When I shoot hummers I am about 20 to 30 feet away. This is my setup a 1DX with a Sigma 150-600mm Sport super zoom lens.
I caught this somewhat annoyed hummingbird chasing off a bee from the feeder.
With the big 600mm lens it doesn't require as much cropping to get a reasonable sized subject in the frame but it still does require a fair amount. Solution crop less with a bigger lens and see less noise.
01-06-2022 12:29 PM
Got it! I know looking at a he new RF100-400 2.8. Looks amazing!
Than you for the tip. 😊
02-28-2024 08:30 AM
Hello Peter, I shoot wildlife on an R5 with a RF 100-500 lens. Usually I get sharp, low noise images I am very happy with. But this most recent time I did some shooting I feel that the images are not as crisp. I'm wondering if something happened to the camera. If I upload a couple of good (taken previously) and bad (most recent) raw files, could you please help me understand what may be happening. Thank you.
02-28-2024 09:21 AM
Upload to Google Drive and share, or WeTransfer.
Put the link here.
02-28-2024 10:25 AM
Thank you Peter. I have uploaded 4 files to Google Drive at:
https://drive.google.com/drive/folders/1LVfkYER9bsZf77L-cUTBp7D6HFvWurHP?usp=sharing
Good Image - 1.CR3
Good Image - 2.CR3
Bad Image - 1.CR3
Bad Image - 2.CR3
02-28-2024 10:51 AM - edited 02-28-2024 11:06 AM
Heat distortion is my guess, so not a problem with your equipment.

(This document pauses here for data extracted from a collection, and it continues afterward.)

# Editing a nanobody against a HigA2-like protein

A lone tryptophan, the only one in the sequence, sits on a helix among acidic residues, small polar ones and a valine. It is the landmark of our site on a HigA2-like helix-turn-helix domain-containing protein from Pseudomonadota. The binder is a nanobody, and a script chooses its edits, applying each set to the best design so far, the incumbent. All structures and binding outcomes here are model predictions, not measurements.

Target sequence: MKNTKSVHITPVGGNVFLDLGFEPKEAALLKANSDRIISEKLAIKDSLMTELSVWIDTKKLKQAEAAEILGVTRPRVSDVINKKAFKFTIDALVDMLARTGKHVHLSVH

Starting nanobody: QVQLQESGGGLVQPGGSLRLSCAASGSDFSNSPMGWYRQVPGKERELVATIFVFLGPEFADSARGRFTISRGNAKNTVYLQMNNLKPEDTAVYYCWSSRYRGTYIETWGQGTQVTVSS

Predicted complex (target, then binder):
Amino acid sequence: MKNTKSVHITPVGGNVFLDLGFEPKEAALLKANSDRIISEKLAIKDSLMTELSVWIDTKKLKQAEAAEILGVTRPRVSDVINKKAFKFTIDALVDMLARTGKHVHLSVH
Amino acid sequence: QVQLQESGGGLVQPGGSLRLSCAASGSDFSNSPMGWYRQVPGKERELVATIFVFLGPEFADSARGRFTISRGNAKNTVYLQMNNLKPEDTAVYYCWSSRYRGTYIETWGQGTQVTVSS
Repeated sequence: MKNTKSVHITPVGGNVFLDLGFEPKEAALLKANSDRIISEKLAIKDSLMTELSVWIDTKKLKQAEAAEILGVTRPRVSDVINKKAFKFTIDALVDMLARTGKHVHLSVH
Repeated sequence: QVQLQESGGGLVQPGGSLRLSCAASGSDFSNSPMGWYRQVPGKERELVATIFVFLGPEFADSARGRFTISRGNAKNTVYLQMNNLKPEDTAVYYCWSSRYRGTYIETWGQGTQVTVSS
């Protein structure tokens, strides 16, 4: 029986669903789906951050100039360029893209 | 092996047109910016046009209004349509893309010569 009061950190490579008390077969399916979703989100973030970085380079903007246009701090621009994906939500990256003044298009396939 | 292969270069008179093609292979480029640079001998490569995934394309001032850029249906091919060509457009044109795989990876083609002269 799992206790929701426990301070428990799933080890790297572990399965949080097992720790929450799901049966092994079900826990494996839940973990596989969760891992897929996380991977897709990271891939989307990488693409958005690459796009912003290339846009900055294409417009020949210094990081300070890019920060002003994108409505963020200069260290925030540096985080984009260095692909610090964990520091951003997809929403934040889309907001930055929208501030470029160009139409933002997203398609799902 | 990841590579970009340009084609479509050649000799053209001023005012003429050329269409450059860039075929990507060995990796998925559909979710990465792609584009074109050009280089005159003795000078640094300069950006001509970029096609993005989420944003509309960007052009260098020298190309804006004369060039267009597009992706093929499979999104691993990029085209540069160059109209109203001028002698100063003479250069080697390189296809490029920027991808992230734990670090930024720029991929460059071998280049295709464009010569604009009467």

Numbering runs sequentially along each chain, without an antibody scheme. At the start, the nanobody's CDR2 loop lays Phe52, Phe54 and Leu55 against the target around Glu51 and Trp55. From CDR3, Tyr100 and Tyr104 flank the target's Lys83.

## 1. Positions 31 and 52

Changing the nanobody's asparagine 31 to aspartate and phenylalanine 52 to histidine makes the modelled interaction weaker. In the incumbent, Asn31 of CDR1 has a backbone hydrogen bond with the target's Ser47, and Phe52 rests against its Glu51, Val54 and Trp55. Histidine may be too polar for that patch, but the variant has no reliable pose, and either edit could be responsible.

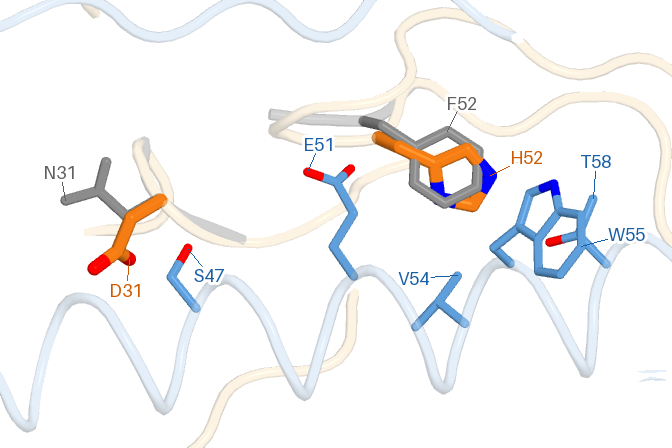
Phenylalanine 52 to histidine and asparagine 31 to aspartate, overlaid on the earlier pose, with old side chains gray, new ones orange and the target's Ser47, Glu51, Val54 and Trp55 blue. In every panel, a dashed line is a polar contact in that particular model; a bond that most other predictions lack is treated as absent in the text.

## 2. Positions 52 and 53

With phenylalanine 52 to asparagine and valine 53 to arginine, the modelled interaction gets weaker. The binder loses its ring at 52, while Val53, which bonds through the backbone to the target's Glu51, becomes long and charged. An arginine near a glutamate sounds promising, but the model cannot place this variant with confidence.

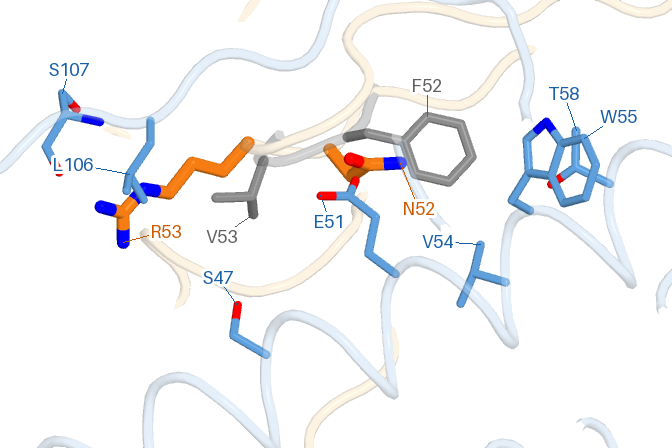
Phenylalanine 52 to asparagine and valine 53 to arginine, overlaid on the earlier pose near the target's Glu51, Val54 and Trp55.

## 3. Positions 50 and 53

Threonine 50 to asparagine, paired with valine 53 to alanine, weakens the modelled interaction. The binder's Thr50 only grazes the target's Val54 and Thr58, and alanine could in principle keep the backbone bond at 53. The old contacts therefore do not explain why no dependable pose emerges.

You have some hot pixels visible in daylight, so perform a sensor cleaning via the camera menu to remove them. Perhaps more visible due to camera temperature.
02-28-2024 12:06 PM
I hope some of this might help.
The differences I noticed between bad image 1 and good image 1 include camera temperature as Peter mentioned. It seems to me that with my EOS R5, noise increases rapidly as camera temperature increases. I have read that for CMOS sensors, thermal noise doubles for each 6 degree C increase in temperature, so one might expect bad image to have roughly 4 times the noise as good image. For a camera with IBIS, cooling the sensor chip is more difficult.
Camera settings that seem to me to increase noise include enabling auto lighting optimizer or enabling peripheral illumination correction. Those are easily done later in Canon DPP software.
Camera temperature seems to stay lower for me if I close the live view screen and in power settings have the viewfinder turn off quickly.